*ASSIGNMENT*:
Below is a listing. Write out exactly its lines between the one holding "And here is" and the one holding "A model of the", inclusive.
%%
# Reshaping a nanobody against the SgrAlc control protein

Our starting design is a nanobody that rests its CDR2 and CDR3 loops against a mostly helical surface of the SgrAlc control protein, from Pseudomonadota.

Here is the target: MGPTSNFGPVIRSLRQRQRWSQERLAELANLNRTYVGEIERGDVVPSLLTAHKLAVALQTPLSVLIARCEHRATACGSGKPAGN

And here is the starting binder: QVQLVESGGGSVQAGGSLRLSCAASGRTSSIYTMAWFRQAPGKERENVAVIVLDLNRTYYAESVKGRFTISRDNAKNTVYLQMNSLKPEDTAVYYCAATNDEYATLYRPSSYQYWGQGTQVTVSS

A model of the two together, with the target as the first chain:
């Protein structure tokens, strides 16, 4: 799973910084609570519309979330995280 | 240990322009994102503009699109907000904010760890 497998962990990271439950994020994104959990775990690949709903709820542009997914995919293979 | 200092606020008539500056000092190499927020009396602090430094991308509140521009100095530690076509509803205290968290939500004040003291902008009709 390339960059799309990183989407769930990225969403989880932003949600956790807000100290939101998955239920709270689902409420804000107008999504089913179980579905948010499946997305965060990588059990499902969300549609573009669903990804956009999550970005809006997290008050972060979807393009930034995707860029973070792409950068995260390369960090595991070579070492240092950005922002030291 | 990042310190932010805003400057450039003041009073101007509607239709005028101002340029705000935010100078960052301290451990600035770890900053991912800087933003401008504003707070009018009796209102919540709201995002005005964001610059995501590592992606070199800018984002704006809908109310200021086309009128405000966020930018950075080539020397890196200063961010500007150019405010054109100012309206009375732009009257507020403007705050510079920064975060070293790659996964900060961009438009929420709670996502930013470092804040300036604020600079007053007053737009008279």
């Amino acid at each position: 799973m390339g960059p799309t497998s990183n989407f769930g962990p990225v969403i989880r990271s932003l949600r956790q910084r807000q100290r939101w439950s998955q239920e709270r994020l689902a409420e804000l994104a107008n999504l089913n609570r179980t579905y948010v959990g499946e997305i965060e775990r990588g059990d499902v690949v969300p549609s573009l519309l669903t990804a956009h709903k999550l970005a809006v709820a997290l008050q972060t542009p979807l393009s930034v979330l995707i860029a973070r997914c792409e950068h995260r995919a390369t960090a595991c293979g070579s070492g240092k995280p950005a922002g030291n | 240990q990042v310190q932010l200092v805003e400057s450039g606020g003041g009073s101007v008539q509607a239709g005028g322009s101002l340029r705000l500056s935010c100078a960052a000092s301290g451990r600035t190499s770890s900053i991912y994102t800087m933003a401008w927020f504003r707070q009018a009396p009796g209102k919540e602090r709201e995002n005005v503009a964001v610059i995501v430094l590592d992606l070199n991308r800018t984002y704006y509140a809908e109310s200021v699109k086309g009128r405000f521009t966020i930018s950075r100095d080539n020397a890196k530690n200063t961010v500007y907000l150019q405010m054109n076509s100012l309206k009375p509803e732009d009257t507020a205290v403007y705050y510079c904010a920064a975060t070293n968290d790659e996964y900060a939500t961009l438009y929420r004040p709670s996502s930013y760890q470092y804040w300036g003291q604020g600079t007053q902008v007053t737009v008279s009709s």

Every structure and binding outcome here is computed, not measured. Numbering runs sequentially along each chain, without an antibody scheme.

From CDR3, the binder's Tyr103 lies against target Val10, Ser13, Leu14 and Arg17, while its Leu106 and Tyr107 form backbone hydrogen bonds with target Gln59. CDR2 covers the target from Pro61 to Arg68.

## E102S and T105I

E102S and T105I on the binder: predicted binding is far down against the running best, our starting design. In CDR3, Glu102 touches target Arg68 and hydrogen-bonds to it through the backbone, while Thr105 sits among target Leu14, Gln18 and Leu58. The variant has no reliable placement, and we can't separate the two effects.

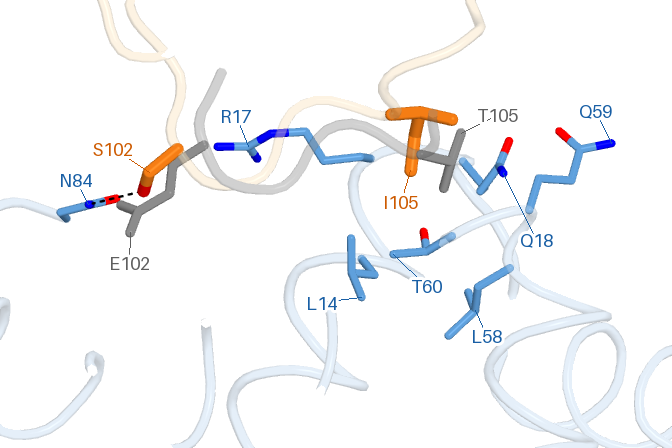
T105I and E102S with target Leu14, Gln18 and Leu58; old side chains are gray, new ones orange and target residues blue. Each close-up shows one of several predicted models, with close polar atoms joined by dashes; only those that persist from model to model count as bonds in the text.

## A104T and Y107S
%%
*SOLUTION FOR THIS PROBLEM*:
And here is the starting binder: QVQLVESGGGSVQAGGSLRLSCAASGRTSSIYTMAWFRQAPGKERENVAVIVLDLNRTYYAESVKGRFTISRDNAKNTVYLQMNSLKPEDTAVYYCAATNDEYATLYRPSSYQYWGQGTQVTVSS

A model of the two together, with the target as the first chain:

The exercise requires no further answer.